For this, we are supposed to change the definition of our most fundamental social institution.
The employers’ brief includes other arguments as well — although they are even more nebulous. For example, they claim that “discrimination impairs an employer’s ability to compete for the best workforce.” If this is true, however, you would think companies with internal nondiscrimination policies and domestic partner benefits would want to retain that competitive advantage — rather than demanding that the courts forcibly level the playing field.
The brief claims that homosexual employees will not want to relocate to states where they cannot legally “marry” a same-sex partner. If this were such an important factor in being able to obtain “the best workforce,” however, you would think it would show up in macroeconomic data.

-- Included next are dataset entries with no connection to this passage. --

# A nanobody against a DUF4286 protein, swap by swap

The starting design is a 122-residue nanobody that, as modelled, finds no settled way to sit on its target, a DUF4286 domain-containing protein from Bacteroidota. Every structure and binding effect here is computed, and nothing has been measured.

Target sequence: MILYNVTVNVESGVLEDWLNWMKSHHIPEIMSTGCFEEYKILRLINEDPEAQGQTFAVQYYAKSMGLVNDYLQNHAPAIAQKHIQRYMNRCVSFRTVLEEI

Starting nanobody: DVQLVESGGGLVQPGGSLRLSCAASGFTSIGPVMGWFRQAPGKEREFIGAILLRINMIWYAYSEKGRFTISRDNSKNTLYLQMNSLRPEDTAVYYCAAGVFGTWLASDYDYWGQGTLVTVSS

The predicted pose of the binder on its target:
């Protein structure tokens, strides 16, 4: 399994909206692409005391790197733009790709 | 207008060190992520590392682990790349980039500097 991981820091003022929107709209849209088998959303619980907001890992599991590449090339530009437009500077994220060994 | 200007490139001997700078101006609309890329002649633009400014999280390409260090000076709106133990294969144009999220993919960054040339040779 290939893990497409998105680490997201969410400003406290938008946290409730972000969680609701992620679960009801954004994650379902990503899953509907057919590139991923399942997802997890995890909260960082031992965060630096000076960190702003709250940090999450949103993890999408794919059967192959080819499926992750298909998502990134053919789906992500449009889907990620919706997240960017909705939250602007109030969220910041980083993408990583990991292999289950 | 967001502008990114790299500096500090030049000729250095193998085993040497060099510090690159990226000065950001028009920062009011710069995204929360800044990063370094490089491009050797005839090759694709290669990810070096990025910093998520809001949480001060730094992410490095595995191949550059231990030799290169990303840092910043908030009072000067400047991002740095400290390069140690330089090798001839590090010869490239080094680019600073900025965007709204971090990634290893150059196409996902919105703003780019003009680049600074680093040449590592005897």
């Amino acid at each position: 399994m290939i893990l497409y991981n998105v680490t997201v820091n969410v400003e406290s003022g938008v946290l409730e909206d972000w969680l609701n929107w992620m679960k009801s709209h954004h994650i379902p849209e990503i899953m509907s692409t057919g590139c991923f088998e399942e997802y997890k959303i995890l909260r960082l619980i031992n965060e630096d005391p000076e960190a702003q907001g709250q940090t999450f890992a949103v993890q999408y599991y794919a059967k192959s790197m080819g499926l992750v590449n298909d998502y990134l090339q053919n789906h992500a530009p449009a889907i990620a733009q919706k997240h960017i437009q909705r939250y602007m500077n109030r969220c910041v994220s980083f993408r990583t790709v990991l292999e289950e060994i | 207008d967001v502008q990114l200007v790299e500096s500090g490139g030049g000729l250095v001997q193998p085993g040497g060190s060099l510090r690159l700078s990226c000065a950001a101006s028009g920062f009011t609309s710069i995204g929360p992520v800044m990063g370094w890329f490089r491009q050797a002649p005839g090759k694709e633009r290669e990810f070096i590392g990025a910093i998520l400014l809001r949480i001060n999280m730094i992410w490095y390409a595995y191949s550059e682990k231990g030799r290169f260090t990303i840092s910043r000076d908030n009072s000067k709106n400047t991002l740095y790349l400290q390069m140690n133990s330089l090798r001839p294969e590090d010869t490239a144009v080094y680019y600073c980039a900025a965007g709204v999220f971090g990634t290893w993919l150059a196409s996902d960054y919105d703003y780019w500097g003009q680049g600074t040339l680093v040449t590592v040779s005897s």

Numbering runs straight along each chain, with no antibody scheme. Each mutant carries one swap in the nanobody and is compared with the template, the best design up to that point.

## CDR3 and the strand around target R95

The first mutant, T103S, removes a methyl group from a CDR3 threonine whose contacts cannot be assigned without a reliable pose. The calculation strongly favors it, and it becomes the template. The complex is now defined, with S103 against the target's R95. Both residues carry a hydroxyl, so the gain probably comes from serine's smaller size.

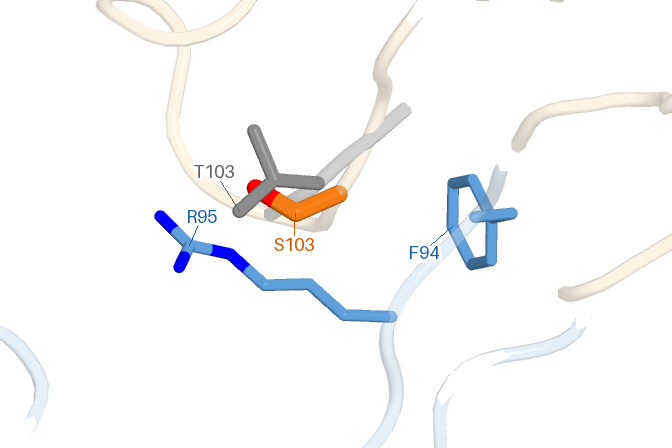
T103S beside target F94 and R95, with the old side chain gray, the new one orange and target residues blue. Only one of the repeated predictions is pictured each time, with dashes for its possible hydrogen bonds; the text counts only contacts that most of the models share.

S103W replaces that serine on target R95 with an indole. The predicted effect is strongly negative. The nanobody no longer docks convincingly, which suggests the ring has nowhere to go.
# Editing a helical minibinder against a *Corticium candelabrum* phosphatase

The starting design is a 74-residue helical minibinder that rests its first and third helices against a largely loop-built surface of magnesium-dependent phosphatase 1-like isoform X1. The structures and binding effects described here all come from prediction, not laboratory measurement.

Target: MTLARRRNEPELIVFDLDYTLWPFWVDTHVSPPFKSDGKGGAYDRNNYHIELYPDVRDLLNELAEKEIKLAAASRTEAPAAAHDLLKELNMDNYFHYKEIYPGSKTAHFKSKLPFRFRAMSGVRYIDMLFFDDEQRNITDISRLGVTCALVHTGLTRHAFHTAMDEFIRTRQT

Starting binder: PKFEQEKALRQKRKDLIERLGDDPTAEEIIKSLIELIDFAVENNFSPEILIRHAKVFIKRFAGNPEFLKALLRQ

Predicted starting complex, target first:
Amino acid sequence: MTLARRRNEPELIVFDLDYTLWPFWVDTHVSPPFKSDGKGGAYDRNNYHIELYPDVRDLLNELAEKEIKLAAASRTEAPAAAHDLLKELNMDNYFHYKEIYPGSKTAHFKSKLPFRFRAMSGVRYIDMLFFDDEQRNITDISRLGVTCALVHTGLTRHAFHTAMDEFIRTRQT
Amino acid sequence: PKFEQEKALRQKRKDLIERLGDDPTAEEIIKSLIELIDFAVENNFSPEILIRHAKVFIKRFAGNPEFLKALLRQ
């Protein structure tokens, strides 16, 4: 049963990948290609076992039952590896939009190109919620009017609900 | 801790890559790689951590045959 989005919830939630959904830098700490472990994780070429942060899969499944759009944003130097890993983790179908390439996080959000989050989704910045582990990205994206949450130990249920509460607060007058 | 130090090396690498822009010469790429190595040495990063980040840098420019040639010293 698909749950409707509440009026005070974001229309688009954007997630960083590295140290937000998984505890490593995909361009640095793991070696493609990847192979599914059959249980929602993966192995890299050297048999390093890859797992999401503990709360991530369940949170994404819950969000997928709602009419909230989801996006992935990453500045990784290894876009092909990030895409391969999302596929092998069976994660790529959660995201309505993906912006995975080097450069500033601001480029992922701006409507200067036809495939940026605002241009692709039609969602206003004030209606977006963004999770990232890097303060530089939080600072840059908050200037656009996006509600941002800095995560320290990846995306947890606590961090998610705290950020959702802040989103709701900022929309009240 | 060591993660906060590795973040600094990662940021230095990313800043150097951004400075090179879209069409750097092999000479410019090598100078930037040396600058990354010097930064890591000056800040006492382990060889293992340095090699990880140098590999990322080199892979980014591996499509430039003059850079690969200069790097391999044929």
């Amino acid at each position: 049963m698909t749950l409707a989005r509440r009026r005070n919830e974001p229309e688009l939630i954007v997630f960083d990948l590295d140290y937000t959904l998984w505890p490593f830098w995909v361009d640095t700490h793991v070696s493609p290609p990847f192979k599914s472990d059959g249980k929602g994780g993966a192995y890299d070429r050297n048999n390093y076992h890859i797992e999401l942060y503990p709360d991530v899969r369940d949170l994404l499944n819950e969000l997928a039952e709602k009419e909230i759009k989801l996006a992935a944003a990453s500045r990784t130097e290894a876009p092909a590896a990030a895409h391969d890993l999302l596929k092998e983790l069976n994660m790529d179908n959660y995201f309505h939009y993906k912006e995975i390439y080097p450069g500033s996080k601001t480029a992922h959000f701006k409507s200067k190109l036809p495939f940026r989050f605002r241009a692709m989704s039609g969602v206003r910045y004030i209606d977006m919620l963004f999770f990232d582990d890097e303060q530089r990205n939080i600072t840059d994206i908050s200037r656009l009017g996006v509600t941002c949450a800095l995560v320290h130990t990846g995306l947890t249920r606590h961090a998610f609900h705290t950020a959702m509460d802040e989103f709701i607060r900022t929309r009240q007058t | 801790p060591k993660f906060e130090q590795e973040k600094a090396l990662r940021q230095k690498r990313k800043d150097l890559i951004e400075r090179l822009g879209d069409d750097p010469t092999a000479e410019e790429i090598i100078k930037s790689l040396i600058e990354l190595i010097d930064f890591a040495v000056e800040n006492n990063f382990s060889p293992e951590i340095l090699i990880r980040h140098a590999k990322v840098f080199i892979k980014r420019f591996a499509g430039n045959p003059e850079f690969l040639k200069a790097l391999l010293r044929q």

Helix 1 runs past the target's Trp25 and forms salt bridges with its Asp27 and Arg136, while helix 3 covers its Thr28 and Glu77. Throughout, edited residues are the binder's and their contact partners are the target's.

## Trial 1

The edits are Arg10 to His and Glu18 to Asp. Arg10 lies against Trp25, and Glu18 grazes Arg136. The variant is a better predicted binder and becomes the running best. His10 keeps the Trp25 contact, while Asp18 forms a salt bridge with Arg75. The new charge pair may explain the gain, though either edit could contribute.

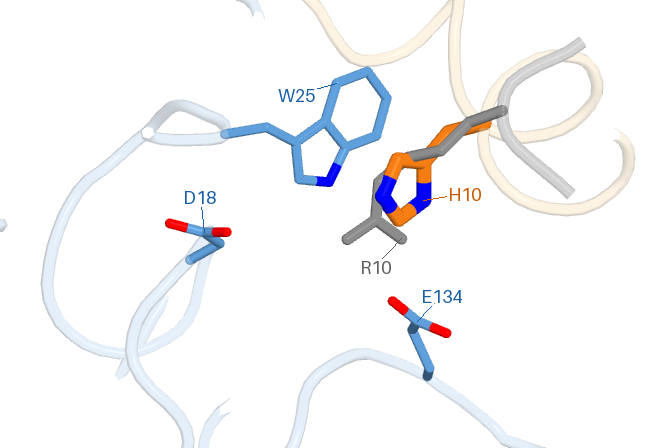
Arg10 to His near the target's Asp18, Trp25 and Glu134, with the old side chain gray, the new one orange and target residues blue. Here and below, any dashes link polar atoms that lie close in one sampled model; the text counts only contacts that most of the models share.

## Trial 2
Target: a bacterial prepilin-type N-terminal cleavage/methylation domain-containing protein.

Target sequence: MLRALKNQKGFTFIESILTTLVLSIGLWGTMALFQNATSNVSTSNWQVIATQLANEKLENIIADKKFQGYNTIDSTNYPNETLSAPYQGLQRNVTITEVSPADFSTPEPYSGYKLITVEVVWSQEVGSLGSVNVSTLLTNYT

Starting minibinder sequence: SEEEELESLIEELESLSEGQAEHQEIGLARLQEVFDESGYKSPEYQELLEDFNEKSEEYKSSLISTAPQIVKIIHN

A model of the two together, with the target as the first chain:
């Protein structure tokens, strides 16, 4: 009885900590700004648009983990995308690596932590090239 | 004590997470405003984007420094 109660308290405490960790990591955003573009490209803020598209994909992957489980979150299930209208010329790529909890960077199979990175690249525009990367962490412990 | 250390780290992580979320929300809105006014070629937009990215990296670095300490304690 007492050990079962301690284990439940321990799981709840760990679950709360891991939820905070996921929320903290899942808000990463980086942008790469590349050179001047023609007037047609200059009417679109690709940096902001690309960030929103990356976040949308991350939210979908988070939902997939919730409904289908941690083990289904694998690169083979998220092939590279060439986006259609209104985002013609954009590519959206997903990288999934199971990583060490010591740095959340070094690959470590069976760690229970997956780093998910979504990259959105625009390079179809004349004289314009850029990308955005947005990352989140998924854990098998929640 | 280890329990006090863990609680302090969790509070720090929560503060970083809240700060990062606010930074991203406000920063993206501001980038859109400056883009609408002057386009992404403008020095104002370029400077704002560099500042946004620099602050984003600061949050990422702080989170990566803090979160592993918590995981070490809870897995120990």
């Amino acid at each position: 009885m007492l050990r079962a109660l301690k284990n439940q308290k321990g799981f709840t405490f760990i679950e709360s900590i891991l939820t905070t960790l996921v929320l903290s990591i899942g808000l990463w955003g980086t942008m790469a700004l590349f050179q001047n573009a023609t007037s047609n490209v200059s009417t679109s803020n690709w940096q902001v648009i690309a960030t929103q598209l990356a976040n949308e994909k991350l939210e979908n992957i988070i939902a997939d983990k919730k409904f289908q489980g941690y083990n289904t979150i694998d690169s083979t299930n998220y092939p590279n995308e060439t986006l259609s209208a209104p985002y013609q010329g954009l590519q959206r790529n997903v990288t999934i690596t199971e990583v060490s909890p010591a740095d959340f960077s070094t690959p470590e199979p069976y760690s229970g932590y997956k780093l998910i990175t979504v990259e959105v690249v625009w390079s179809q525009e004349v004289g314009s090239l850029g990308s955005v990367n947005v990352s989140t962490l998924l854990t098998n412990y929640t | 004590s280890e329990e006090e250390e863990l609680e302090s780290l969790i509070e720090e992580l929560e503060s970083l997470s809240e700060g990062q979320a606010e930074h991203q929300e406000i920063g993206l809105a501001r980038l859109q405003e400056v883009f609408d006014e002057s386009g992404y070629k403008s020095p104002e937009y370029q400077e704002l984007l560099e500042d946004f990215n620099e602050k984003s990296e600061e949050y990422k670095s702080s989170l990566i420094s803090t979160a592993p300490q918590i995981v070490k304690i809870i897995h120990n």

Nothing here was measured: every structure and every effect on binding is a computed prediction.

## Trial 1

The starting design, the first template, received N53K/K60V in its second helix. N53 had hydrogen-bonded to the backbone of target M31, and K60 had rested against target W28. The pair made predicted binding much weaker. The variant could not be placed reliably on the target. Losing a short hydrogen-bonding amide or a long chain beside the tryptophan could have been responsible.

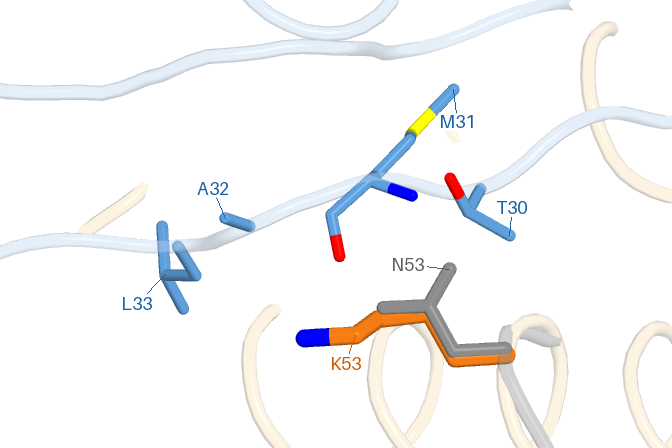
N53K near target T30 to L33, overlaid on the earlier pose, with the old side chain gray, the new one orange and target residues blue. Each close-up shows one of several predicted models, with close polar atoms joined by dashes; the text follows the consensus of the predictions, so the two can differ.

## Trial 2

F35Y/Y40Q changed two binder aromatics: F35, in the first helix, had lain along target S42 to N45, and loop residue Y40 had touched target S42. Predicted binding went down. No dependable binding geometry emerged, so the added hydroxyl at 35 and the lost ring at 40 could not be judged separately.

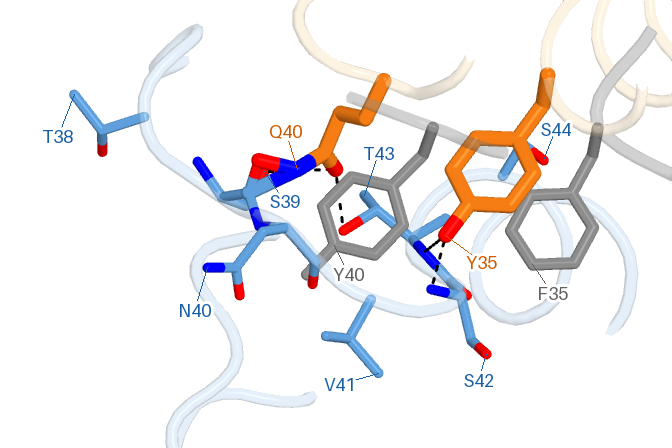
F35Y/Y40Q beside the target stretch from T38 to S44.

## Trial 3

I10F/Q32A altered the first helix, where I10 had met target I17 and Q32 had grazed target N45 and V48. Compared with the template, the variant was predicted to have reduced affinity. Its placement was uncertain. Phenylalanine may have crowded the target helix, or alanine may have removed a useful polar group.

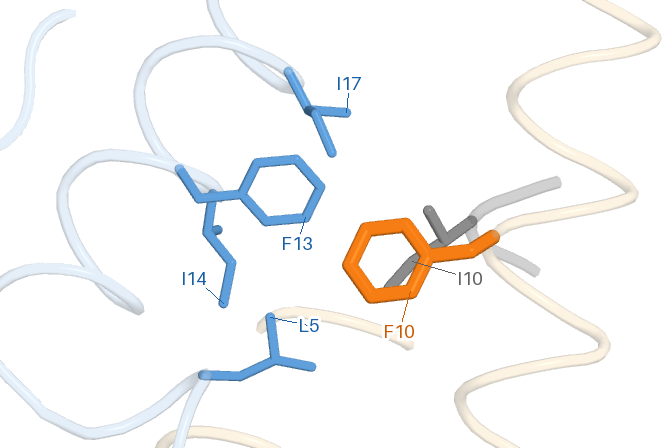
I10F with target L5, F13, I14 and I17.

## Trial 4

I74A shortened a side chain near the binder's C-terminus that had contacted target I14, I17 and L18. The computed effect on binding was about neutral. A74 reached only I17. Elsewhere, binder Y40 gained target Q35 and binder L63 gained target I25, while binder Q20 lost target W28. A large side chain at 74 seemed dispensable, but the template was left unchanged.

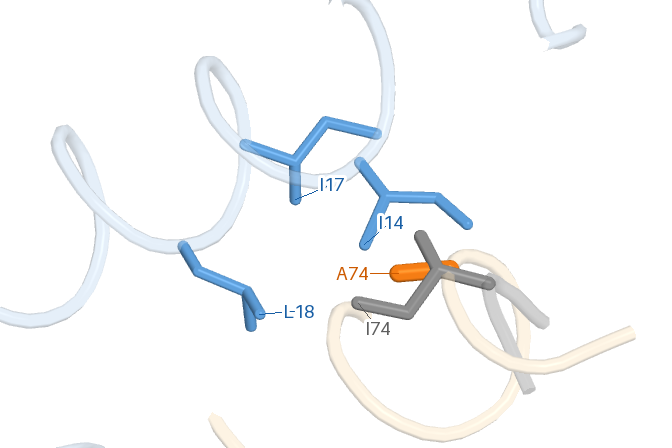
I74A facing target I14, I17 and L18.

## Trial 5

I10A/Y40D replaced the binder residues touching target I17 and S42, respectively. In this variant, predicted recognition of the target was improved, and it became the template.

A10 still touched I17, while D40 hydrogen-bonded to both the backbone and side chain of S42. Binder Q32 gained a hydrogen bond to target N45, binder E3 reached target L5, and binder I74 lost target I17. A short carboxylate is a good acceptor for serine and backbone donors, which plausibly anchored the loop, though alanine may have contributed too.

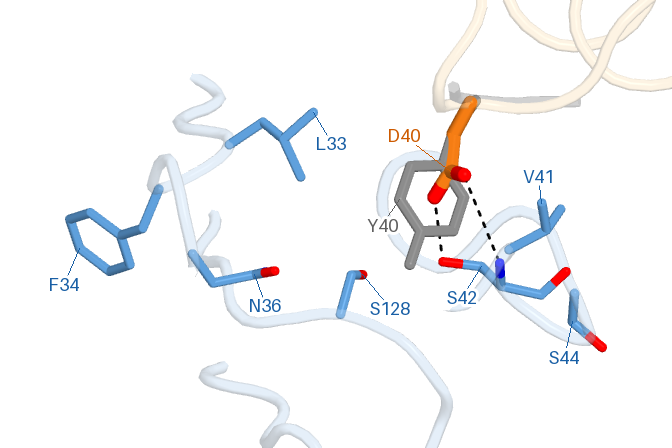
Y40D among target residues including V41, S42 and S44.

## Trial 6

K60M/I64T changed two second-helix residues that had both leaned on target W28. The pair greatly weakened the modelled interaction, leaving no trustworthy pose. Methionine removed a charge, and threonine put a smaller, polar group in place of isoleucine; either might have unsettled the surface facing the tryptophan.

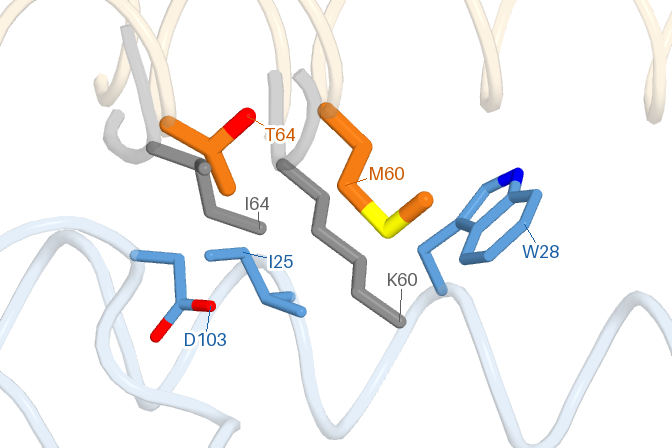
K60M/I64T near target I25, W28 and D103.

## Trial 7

For example, growth in jobs, personal income, and population are some key measures of a state’s economic health. We can also gauge a state’s commitment to the natural marriage of one man and one woman or to the genderless redefinition of marriage by the results of the democratic process there. There are thirty states in which the people voted to define marriage as the union of one man and one woman in their state constitutions. There are ten states which did not adopt such a limitation, but which instead changed the definition of marriage to include same-sex couples via the democratic process (either a legislative vote, popular referendum, or both), not through a court order.
If the theory that redefining marriage aids economic competitiveness is correct, then we would expect the ten states that voluntarily redefined marriage to be disproportionately represented in the fastest growing states, while the thirty that acted to defend natural marriage should suffer.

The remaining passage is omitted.